Qualité des données et des informations

  1. Le médecin qui, sans voir le patient, pratique la consultation à distance, doit soigneusement évaluer les données et autres renseignements qu’il reçoit. Il ne peut donner d’avis médical, faire des recommandations ou prendre des décisions que s’il reçoit des données ou autres renseignements dont le nombre et la qualité sont satisfaisants et appropriés.

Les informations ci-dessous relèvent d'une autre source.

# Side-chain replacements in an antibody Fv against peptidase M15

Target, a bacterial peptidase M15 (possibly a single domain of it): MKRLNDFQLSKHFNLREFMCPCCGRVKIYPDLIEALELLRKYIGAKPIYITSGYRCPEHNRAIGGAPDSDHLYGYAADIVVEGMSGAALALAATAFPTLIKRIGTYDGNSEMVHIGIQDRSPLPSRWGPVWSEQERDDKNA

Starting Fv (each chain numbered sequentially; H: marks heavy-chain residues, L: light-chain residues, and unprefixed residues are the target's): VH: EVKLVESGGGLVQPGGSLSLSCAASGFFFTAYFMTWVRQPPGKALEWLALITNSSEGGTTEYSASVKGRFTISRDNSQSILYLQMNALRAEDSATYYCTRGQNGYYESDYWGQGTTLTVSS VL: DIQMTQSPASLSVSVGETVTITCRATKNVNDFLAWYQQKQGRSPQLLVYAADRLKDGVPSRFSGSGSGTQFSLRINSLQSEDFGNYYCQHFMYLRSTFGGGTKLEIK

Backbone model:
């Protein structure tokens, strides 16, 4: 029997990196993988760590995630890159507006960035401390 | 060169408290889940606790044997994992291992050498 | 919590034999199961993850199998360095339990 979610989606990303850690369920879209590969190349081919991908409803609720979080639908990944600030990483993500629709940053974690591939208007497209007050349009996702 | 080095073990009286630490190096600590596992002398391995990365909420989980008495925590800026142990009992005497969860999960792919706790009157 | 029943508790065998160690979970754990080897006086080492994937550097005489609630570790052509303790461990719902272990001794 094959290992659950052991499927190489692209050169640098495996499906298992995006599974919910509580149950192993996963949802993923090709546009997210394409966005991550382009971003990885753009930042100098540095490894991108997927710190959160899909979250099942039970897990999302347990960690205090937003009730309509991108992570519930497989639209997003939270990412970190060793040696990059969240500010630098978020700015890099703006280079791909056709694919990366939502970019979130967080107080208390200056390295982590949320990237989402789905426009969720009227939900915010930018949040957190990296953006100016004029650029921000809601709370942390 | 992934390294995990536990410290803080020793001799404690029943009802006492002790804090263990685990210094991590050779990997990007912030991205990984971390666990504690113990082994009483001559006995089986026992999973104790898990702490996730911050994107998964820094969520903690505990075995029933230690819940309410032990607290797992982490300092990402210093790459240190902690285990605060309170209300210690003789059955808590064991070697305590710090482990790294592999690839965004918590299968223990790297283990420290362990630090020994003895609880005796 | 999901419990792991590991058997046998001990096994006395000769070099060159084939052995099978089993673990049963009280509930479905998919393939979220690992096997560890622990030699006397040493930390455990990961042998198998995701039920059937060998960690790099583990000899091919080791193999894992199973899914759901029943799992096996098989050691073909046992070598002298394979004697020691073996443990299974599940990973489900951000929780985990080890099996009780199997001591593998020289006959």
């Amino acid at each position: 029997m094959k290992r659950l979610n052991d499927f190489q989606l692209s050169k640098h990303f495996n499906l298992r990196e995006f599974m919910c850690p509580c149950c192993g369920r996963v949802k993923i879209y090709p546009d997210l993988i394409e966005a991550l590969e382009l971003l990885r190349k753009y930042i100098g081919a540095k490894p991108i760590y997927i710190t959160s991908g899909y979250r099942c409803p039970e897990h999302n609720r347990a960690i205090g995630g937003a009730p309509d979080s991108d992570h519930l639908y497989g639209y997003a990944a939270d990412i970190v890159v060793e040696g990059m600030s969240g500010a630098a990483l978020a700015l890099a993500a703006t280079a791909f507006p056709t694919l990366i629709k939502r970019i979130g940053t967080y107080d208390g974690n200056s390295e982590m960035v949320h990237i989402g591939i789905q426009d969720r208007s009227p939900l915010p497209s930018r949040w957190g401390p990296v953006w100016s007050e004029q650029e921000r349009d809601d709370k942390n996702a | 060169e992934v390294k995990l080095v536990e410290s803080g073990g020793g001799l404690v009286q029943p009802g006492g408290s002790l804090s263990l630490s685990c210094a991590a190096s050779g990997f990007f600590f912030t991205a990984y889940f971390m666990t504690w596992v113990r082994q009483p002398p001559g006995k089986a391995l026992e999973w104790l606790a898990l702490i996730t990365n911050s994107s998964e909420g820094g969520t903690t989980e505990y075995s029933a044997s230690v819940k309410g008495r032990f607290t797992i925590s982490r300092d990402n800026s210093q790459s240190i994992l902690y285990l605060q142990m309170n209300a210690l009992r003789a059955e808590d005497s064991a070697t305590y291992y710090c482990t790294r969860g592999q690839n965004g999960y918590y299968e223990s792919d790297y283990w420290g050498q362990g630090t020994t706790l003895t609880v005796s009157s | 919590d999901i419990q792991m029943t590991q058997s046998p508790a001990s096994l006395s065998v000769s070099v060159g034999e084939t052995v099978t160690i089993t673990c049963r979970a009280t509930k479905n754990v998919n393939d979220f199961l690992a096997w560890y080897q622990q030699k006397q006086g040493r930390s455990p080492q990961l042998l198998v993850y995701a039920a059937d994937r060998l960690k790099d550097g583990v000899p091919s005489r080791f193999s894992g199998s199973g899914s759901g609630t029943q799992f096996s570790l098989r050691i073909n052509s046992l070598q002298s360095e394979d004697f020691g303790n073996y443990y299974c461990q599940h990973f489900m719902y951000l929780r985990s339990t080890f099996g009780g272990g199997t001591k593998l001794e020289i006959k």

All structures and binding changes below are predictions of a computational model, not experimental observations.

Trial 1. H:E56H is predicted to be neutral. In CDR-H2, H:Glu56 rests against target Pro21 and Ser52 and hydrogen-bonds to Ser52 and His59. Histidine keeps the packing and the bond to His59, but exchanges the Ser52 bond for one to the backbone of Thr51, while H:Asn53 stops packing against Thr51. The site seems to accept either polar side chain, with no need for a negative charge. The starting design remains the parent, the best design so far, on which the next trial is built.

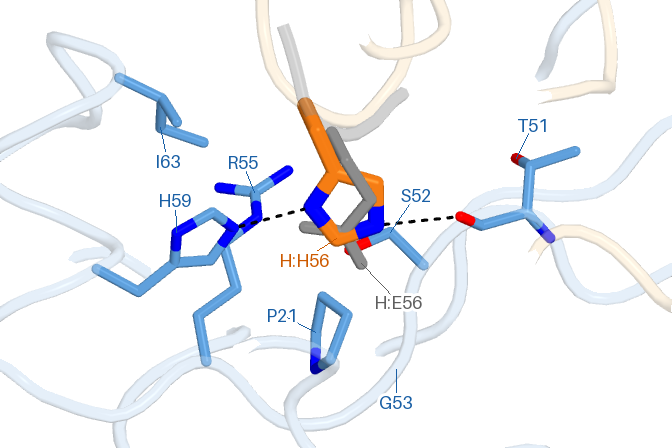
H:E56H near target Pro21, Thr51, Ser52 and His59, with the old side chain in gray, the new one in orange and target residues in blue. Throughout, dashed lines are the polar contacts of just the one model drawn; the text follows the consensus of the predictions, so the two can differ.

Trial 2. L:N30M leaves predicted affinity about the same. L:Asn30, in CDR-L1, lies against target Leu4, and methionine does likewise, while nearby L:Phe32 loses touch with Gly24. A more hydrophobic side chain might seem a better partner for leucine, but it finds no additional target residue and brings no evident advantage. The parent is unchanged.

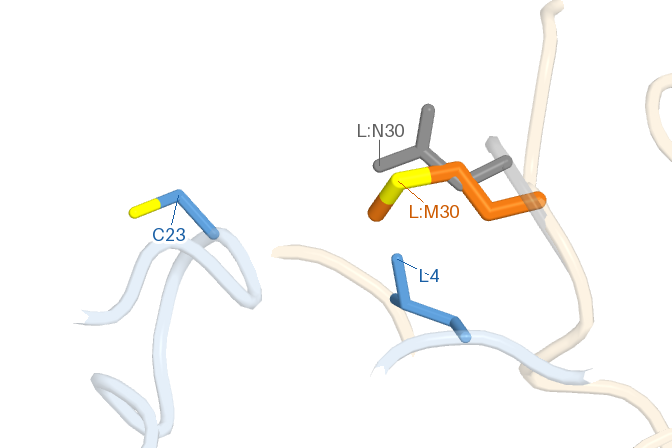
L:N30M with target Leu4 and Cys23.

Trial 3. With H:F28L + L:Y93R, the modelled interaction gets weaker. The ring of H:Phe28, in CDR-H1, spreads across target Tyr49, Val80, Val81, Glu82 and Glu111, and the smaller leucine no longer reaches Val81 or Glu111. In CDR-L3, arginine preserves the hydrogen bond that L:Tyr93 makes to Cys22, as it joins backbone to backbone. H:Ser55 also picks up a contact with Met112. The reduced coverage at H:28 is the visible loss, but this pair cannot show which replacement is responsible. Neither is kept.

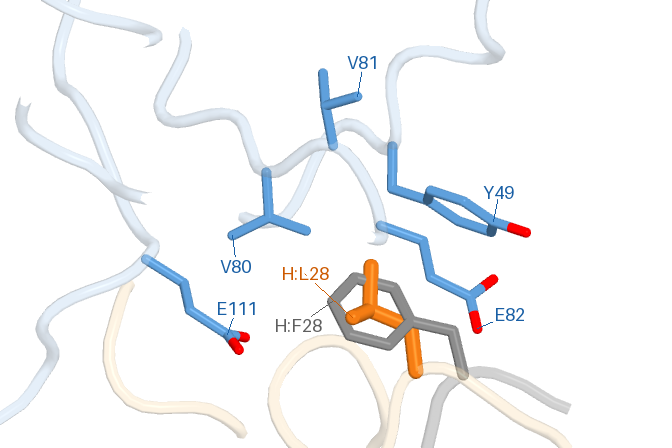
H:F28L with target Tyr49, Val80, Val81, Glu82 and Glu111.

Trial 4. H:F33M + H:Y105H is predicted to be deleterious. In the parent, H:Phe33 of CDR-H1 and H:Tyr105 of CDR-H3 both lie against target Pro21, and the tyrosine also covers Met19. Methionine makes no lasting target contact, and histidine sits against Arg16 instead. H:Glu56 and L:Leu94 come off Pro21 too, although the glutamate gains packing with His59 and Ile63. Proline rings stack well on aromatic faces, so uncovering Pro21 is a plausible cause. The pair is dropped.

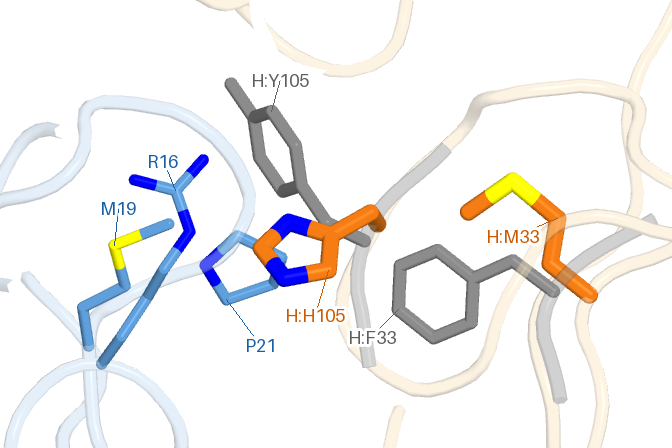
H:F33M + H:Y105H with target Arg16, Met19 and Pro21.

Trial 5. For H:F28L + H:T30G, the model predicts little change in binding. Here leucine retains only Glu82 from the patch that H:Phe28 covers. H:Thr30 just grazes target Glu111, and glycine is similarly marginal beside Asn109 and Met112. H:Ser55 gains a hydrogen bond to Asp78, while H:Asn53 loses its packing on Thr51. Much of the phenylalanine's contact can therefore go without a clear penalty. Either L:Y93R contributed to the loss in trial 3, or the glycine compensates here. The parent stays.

Autorisation et compétence

  1. La télémédecine offre la possibilité d’accroître l’efficacité des ressources humaines médicales dans le monde. Elle devrait donc être ouverte à tous les médecins au-delà même des frontières nationales.
  2. Les médecins utilisateurs doivent être autorisés à exercer dans le pays ou l’Etat dans lequel ils sont établis et doivent être compétents dans leur spécialité. Le médecin consultant directement, par le moyen de la télémédecine, un patient dont la résidence se trouve dans un autre pays ou Etat, doit être autorisé à exercer dans ce pays ou Etat, à moins qu’il n’utilise un système mondialement homologué.

Dossiers du patient

  1. Tout médecin recourant à la télémédecine doit garder un dossier approprié de ses patients dans lequel tous les aspects concernant chaque cas seront proprement documentés. Le mode d’identification du patient sera consigné dans le dossier, ainsi que la qualité et la somme des données et autres renseignements fournis. Les résultats, les recommandations et les services de télémédecine utilisés seront enregistrés d’une manière conforme et tous les efforts seront déployés pour garantir la pérennité des informations qui y sont inscrites ainsi que leur fidélité à l’original.
  2. L’expert dont l’avis est demandé par le moyen de la télémédecine doit également enregistrer les conseils qu’il donne, ainsi que les données ou autres informations sur lesquelles elles se fondent.
  3. Les moyens électroniques de stockage et de transmission des renseignements concernant le patient ne doivent être utilisés que lorsque des mesures suffisantes ont été prises pour garantir la confidentialité des données relatives au patient et la sécurité des renseignements enregistrés et échangés.

Formation en télémédecine

  1. La télémédecine est une pratique médicale prometteuse et elle devrait figurer au programme de la formation de base et de la formation continue. Tous les médecins et auxiliaires médicaux que la télémédecine intéresse devraient pouvoir y accéder.

C. RECOMMANDATIONS

  1. L’Association Médicale Mondiale recommande que les associations médicales nationales :
    1. adoptent la présente déclaration de l’Association Médicale Mondiale sur les responsabilités et les directives éthiques liées à la pratique de la télémédecine;
    2. encouragent l’élaboration de programmes d’évaluation et de formation aux techniques de la télémédecine en termes de coût-efficacité, de qualité des soins et de relation médecin/patient;
    3. en collaboration avec les organisations spécialisées appropriées, élaborent et appliquent des directives pratiques qui pourraient être utilisées dans la formation des médecins et des auxiliaires médicaux utilisateurs de la télémédecine;
    4. se déclarent favorables à l’établissement de protocoles applicables au plan national et international concernant les questions juridiques et médicales telles que l’inscription, la responsabilité du médecin utilisateur et le régime juridique des dossiers médicaux électroniques;
    5. établissent des directives en matière de téléconsultation, y compris les questions de commercialisation et de production de masse.
  2. L’AMM continue de surveiller la pratique de la télémédecine sous ses diverses formes.